Durante el intermedio pedí una copa de champaña en el bar y traté de escuchar los comentarios del relajado público. Hablaban de todo, menos de la obra. Hastiado, angustiado, abandoné otra vez el teatro, dispuesto a regresar la siguiente noche, pero sólo a partir del intermedio, acosado por preguntas sin respuesta. El silencio de Ofelia ¿era sólo un capricho del director? ¿Massey da por descontado que todos conocen el parlamento de Ofelia? ¡Y ella, en verdad, dice tan poco en la obra! Sonreí a pesar mío. ¡Traten de callar a Lady Macbeth! ¿Sería sorda mi Ofelia? ¿Escuchaba a los demás actores? ¿O sólo les leía los labios? ¿Cómo no aproveché para hablarle de ventana a ventana como mimo, sin decir palabra? Y si me hubiese contestado, ¿qué me habría dicho?
Me di cuenta de que Ofelia no usaba en escena el lenguaje de señas de los mudos porque no se dirigía a los mudos, sino al público en general. Pues ahora venía la gran escena de Ofelia, su locura por haber perdido al padre y acaso por saber que Hamlet lo mató. Ahora la Ofelia loca debería cantar y recitar enigmas:
– ¿Cómo distinguir el verdadero amor?
– Dicen que la lechuza era hija del panadero.
– Sabemos quiénes somos pero no quiénes podemos ser.
– Mañana es día de San Valentín.
Para terminar, conmovedoramente, pidiendo a todos que pasen buenas noches.

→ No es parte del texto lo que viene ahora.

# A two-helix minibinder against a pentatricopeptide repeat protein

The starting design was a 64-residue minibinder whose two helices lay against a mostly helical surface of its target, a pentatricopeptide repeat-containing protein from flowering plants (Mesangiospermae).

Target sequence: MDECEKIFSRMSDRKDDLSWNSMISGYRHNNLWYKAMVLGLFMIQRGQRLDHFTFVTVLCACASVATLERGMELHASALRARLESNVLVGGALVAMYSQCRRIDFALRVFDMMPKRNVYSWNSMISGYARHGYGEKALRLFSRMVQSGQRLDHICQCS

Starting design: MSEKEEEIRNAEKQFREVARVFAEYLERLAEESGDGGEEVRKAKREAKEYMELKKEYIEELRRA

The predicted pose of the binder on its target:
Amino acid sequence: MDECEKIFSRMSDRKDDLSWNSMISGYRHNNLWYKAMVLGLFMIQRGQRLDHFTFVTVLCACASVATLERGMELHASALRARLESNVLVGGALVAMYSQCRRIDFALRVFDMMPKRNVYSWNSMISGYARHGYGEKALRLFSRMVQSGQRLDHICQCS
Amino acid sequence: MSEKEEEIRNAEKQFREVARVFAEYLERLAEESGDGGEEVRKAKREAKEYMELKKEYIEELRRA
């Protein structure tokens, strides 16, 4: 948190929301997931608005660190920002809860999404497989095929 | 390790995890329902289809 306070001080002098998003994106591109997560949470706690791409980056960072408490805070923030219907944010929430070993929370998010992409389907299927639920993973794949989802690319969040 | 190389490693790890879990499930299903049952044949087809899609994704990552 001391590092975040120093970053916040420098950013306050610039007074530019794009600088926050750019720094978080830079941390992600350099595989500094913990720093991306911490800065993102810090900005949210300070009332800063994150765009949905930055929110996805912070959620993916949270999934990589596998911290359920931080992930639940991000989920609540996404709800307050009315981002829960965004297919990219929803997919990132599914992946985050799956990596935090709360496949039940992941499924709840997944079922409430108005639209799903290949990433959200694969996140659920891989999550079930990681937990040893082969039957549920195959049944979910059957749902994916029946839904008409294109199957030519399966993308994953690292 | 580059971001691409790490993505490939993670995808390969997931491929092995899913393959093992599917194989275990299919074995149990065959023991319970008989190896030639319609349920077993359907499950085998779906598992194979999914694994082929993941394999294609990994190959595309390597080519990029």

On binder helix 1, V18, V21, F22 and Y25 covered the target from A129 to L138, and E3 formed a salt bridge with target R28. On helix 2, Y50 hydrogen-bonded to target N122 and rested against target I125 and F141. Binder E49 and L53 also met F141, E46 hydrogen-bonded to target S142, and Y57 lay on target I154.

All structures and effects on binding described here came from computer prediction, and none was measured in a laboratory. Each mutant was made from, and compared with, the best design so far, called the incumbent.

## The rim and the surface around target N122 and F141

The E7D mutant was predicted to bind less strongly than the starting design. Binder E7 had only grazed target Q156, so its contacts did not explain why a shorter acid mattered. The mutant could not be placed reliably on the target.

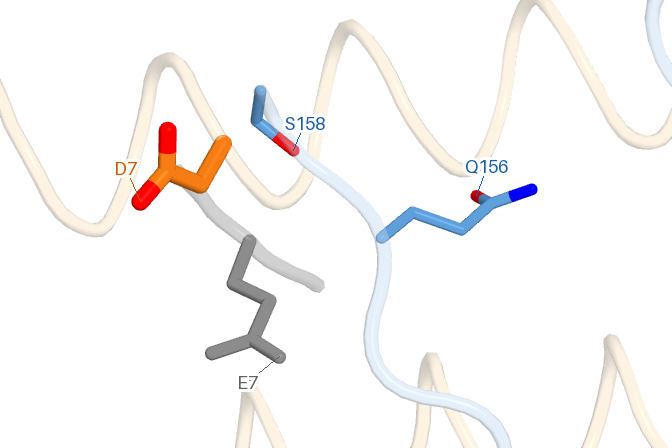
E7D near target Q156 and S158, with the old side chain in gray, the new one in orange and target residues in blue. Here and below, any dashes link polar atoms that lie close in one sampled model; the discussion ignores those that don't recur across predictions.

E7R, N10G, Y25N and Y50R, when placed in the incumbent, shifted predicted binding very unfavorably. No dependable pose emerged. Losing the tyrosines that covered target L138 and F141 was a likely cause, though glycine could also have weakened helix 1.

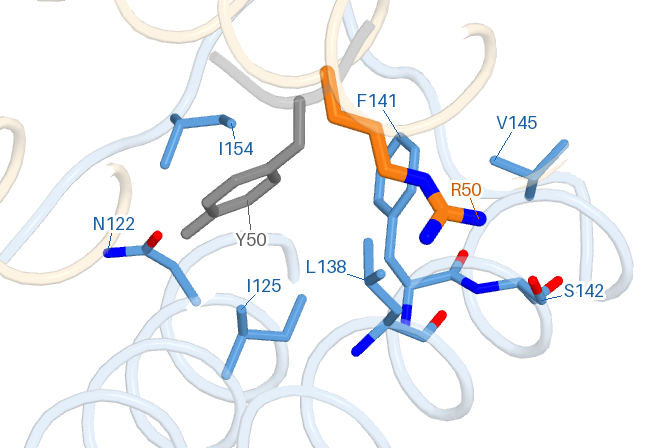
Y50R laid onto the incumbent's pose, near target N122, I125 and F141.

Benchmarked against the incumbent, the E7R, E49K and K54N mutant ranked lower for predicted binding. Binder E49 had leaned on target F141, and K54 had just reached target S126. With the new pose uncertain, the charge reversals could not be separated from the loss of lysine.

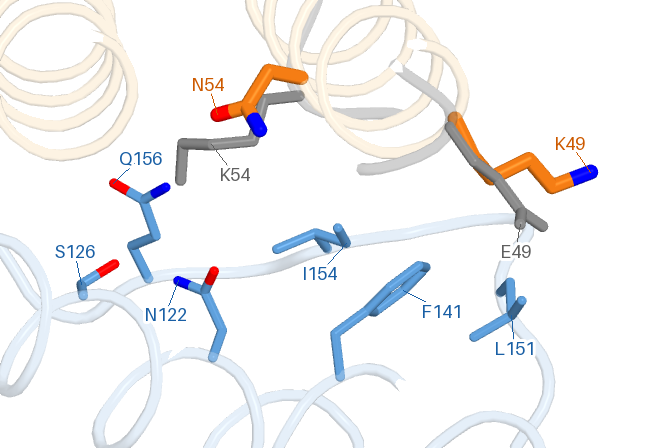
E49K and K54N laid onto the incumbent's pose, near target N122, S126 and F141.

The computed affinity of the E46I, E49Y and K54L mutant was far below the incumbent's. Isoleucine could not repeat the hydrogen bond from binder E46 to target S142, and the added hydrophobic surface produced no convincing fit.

No, no pronunció palabra, pero yo no tuve más remedio que reconocer el genio de Peter Massey. El silencio era, desde siempre, la locura de Ofelia. Sus actos debían revelar sus palabras, pues éstas no eran más que sus pensamientos verbalizados y un pensamiento no necesita decirse para entenderse.